Wednesday, February 20, 2008

The winter of the patriarch


Yesterday, out of the blue, Fidel Castro announced that he won't be candidate for the presidency of the Cuban Parliament. A piece of news with such an impact, that he had to repeat twice even though it was in written form. It looks like the "Commandante" is eventually going out in style and dignity. I remembered an old post, written last January when Castro was close to dying and I was becoming to emotional. Then Castro got through it and the post remained unpublished. Today I finally post it partly because I re-read it and liked it, but mostly because the meaning is still there. Castro's stepping down somehow liberates Cuba from the constant threat of its adversaries, above all it can serve in removing the argument of lack of democracy, fed on his remaining in power for almost half a century. It also opens the way for reforms, but -I hope- without any compromise for the Cuban Revolution.


Winter is here, my general.

The winter of our discontent is here. The vultures are already out there, sharpening claws, you may not hear them but it is only because you lie there unconscious.

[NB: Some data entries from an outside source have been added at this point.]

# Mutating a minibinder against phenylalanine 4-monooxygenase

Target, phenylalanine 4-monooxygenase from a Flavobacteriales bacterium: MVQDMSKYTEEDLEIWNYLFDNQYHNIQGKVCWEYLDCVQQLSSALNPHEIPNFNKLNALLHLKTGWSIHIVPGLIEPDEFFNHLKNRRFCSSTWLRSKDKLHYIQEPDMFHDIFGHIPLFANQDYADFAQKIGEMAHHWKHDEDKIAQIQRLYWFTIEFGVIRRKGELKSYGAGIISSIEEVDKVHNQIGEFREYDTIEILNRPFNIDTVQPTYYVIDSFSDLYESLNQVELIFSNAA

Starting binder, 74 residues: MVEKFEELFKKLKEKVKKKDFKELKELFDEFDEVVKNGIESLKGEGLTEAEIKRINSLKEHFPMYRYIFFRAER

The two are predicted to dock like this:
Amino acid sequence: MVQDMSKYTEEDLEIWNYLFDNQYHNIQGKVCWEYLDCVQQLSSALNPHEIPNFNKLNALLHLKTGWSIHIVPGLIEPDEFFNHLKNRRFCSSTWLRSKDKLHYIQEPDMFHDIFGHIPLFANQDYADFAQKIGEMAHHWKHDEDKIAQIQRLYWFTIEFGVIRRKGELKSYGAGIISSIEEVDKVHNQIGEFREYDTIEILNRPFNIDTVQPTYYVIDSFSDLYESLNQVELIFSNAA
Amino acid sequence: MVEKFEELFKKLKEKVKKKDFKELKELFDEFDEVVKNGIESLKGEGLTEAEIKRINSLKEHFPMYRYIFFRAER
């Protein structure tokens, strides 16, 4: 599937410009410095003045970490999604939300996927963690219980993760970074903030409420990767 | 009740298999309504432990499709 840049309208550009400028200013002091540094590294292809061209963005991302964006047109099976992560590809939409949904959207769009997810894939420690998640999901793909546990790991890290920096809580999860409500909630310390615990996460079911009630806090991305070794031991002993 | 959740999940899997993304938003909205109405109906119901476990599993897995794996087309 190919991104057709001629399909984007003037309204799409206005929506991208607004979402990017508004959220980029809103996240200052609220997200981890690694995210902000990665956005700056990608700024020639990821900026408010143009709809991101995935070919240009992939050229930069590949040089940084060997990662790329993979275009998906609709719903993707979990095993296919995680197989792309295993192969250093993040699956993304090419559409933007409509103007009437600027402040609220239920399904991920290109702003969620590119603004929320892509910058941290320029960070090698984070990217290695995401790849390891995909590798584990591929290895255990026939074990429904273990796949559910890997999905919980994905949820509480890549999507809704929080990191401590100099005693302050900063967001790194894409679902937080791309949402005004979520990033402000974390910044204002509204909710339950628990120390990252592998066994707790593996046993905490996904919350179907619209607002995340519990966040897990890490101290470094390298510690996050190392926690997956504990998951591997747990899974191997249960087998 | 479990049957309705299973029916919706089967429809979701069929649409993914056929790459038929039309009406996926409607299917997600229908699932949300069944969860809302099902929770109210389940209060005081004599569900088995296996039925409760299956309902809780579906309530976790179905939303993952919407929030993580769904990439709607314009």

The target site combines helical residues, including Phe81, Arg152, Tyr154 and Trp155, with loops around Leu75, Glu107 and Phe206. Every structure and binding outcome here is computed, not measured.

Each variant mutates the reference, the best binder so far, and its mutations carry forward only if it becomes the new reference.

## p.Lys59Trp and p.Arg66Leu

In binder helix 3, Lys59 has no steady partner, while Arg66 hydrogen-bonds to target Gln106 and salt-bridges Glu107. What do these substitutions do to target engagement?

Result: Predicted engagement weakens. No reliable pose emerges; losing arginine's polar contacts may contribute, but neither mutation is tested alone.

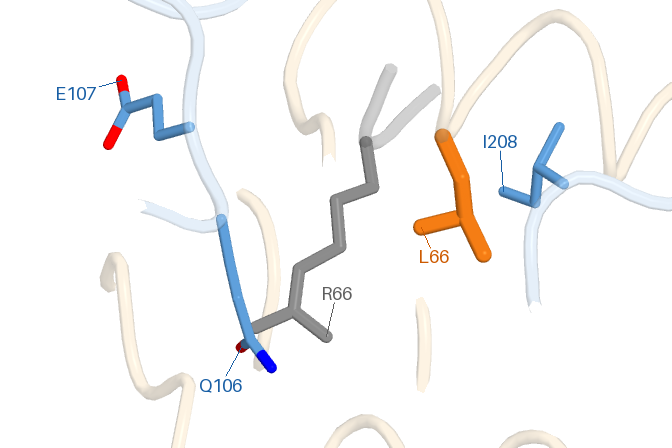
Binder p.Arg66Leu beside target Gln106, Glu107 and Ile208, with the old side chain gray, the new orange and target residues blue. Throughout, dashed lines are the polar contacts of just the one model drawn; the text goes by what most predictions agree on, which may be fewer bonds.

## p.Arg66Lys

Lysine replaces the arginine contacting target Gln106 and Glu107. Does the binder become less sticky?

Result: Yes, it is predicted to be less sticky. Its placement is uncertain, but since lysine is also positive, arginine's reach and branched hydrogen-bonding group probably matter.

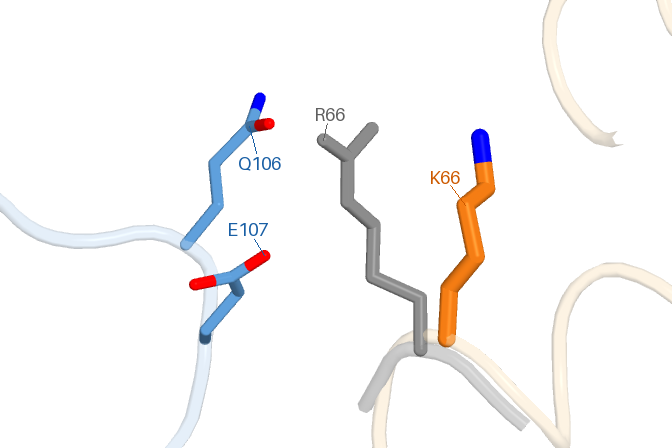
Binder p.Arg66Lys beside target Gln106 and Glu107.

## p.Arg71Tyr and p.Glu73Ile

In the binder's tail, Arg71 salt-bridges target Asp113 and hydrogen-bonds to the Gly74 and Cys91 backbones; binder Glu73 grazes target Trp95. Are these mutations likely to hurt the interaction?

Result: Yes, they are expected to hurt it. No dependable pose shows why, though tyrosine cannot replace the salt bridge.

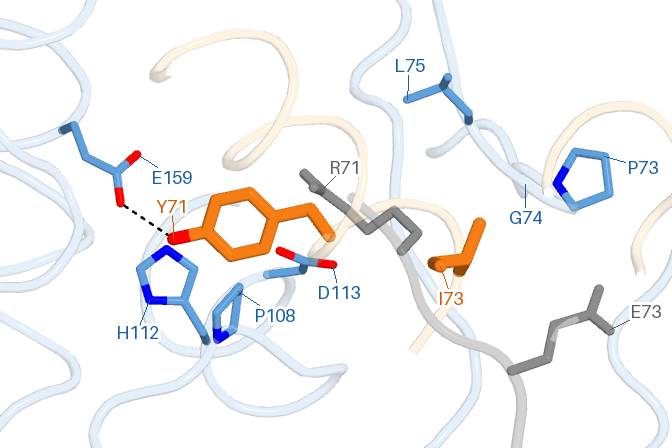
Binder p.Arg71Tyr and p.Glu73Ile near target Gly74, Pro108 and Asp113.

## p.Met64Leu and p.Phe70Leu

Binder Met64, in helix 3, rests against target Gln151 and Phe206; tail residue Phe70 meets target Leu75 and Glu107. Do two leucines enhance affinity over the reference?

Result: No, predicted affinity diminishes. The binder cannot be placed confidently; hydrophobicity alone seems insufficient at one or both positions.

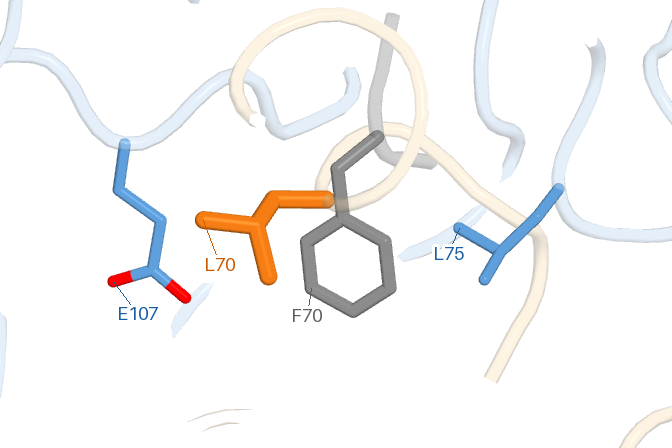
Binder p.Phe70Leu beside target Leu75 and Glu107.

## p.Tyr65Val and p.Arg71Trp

You listen no more to the news, that your one-eyed courtiers read you everyday, because you don't want to, because you are fed up with the lies you read about you as much as with the lies they invent to protect you. To protect your venerated image of saint, patriarch, supreme leader, father of the country, because a saint, my general, cannot be dying.

The people, your people, are looking at the vultures spiraling down from the skies and are afraid. Afraid that all the prophecies will come true. That this will be the end of the passing of the comets, that they will take our sea away and sell it to the landowners of deserts piece by piece, that the days will get shorter and shorter until finally the sun rises from the west, that the sand will turn to powder and the rivers will be mixed with alcohol. That the "Granma", will shipwreck once again, one last time , and will be silently covered with seaweeds and corrals. They are afraid that our children, your children will forget the letters and the words and trade them for shiny marbles and mirrors. That our sick, old people will be thrown out on the streets, because the vultures prefer the beggars, the crippled and the fools to the poor, the barefoot and the curious.

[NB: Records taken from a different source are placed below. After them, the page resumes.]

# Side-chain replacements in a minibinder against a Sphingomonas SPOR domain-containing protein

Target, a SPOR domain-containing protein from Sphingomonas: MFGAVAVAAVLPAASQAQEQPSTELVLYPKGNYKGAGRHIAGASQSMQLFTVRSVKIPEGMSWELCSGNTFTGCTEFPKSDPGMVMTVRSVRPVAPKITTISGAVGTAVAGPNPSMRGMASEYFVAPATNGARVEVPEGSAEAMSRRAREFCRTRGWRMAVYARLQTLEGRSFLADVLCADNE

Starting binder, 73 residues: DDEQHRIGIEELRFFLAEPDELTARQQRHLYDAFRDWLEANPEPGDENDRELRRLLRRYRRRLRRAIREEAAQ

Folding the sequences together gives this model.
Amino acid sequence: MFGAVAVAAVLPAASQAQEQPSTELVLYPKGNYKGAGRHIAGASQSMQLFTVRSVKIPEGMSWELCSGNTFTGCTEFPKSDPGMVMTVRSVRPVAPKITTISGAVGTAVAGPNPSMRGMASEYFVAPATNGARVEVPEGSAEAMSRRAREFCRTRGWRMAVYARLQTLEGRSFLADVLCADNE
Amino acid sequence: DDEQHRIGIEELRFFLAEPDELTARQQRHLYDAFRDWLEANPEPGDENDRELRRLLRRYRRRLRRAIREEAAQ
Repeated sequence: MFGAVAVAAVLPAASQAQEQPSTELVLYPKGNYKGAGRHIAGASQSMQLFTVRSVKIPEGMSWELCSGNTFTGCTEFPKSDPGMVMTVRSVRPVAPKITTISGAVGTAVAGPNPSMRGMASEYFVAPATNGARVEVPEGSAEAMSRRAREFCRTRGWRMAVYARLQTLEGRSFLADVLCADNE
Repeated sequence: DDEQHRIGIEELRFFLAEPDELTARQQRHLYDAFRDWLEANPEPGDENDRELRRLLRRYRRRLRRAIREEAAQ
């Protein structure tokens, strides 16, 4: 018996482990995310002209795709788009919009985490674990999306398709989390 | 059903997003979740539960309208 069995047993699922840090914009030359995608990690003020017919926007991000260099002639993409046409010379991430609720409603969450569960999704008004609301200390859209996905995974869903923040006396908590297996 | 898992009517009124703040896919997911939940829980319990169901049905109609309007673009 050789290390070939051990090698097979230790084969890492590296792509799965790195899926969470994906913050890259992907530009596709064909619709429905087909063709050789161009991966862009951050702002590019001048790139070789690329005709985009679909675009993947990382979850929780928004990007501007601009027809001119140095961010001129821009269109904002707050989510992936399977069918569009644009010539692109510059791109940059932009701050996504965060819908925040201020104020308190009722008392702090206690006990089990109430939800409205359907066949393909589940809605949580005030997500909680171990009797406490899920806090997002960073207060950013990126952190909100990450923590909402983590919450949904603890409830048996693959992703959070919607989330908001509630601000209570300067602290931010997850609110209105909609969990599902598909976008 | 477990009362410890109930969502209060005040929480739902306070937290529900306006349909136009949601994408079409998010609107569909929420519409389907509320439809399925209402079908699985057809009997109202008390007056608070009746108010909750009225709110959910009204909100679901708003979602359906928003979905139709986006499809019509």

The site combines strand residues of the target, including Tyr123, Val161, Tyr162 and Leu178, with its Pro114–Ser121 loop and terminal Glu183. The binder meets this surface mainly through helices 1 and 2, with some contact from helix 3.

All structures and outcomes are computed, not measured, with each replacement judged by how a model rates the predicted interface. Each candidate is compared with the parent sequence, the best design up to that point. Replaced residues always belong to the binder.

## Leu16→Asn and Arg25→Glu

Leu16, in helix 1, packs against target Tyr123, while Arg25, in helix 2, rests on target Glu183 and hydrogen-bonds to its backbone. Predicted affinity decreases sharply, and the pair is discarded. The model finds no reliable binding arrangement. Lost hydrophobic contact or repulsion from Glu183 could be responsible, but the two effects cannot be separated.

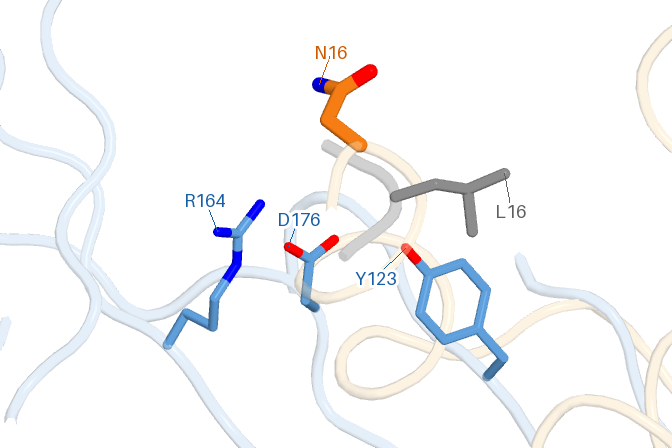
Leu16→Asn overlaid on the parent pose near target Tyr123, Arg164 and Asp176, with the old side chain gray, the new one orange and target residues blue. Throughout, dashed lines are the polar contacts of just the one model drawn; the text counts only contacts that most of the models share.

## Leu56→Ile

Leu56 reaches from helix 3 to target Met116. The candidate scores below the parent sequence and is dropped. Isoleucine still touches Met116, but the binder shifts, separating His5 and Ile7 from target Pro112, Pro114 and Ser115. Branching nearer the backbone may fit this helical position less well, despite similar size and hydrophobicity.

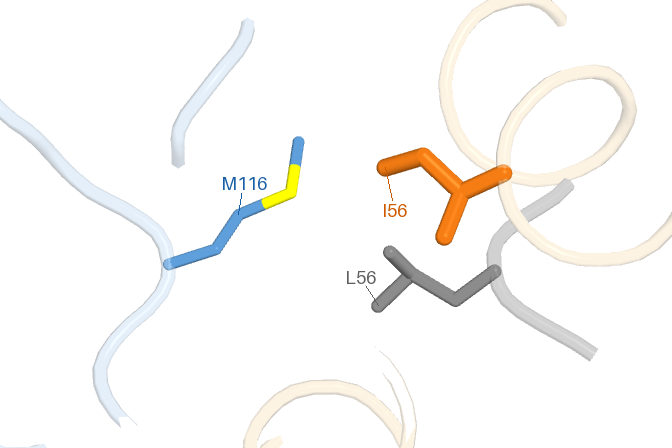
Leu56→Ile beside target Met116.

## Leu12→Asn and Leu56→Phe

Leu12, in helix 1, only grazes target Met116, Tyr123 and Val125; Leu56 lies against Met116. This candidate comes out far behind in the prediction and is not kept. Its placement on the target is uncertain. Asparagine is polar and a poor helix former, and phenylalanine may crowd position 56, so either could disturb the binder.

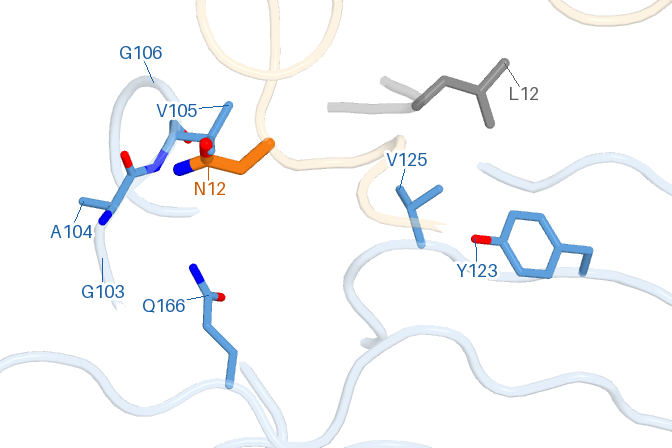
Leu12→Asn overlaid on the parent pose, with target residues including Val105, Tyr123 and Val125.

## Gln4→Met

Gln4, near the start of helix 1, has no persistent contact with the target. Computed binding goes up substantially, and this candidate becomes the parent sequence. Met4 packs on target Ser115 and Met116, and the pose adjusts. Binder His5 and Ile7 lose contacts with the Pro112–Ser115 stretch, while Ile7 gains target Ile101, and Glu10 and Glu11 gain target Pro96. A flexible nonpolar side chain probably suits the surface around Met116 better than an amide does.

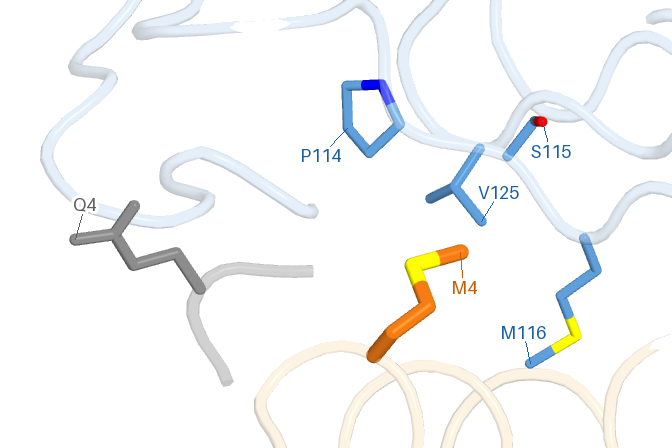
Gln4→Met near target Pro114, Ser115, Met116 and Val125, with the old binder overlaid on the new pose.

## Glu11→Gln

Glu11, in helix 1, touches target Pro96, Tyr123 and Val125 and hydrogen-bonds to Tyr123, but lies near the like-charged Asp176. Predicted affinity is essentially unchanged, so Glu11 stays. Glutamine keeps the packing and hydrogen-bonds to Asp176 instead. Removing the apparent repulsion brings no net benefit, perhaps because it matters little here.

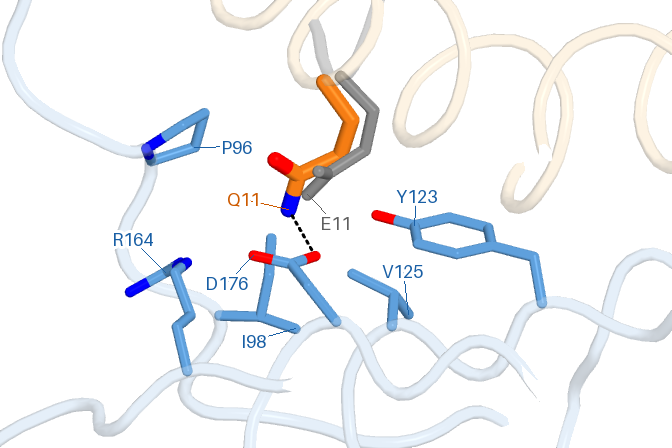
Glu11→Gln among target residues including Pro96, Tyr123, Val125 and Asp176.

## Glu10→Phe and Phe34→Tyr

They say my general, that it cannot be true that the father of the country is getting old, that he is not recovering, that he is drowning in his own feces. Because they are afraid and they forget what we humans, really are. That we are this small vein in our head that pops open, this tiny bead of grass stuck in our artery, this gut that suddenly bursts and refuses to heal. They cannot believe, or they refuse to believe, my general, that your wound is refusing to heal, that it is left open, one more open wound on the face of this land, your land.

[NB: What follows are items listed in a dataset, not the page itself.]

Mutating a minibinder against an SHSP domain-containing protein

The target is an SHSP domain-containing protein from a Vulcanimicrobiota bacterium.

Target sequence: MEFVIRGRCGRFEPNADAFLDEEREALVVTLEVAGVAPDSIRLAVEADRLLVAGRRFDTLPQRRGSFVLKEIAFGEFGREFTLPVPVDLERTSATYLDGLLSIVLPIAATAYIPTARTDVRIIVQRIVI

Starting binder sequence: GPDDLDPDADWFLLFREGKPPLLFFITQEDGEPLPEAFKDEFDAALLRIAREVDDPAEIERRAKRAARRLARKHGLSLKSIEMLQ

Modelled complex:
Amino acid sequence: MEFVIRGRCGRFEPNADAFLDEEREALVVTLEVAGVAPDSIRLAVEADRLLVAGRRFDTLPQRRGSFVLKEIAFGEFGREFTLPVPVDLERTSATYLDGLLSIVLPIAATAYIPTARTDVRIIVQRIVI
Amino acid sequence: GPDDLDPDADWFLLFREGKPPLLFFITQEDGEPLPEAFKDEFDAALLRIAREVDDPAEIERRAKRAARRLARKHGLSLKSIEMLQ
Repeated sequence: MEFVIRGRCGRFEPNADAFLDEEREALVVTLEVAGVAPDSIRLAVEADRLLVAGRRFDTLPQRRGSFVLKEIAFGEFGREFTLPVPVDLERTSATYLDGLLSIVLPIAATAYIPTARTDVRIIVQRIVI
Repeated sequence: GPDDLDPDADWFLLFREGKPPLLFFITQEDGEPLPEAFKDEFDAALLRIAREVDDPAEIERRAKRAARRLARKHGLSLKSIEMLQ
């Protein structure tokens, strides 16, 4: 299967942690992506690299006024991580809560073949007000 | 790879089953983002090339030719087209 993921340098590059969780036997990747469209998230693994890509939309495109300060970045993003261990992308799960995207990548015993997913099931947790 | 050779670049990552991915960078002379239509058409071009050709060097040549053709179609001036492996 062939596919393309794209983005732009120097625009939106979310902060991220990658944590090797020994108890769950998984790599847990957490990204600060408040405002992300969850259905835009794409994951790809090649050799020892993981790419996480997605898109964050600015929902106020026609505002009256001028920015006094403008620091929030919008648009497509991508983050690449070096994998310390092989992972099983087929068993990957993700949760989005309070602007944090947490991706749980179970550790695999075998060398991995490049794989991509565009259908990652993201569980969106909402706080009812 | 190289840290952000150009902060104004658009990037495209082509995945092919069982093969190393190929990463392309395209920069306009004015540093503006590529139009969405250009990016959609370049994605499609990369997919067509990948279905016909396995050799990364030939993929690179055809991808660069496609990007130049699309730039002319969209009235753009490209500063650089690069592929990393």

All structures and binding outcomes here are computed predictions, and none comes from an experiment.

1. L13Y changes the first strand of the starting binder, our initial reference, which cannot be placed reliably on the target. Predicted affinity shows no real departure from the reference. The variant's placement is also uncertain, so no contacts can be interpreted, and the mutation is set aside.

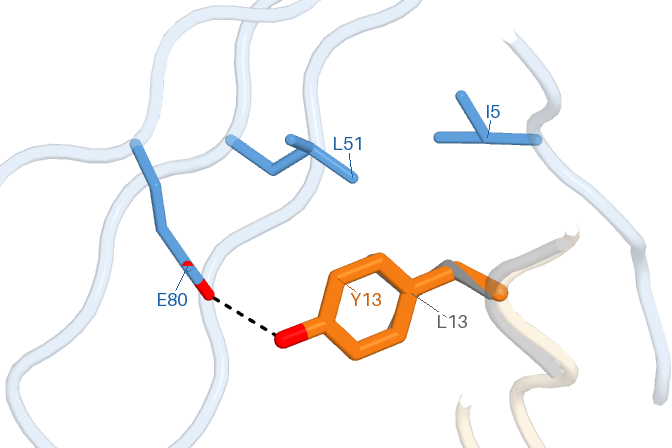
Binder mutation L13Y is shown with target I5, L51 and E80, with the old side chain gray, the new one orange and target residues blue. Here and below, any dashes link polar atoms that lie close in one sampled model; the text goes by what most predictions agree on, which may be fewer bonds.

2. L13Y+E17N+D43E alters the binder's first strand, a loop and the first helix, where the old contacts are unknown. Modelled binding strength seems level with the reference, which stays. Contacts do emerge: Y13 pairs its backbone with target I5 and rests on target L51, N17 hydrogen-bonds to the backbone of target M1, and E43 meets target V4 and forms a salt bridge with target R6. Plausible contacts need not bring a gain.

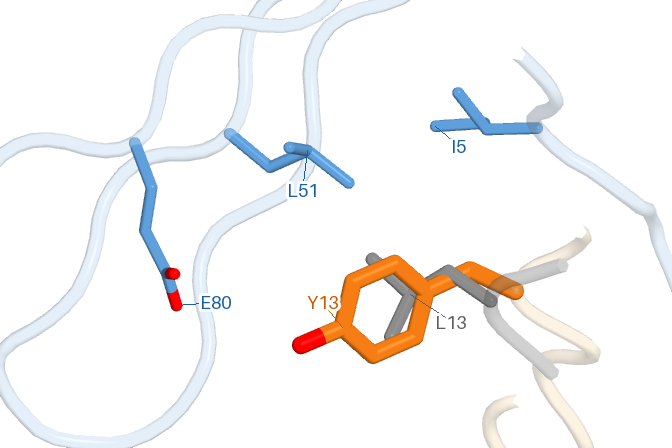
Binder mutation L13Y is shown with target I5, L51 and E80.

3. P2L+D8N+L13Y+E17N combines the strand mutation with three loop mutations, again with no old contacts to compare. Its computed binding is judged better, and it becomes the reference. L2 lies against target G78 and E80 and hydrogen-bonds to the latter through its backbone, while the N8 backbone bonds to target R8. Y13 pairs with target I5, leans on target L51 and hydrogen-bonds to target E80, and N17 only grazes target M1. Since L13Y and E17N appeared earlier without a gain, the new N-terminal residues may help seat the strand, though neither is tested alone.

But it is true, that the wound is not healing.

And the vultures are out there pecking the barbed-wire fence you put around the country, trying to break in, drawn by the stink of a wound that won't heal and the sacred smell of the shit in your belly. This is what we are, my general, this is what you are. You are the open wound drawing the vultures and we have become the fence that is keeping them out. It's time you go now, but we' ll stay put.

Godspeed, my general.

PS. Similarities -or direct references- to G.G. Marquez's "Autumn of the Patriarch" are hereby declared to be obviously non-accidental.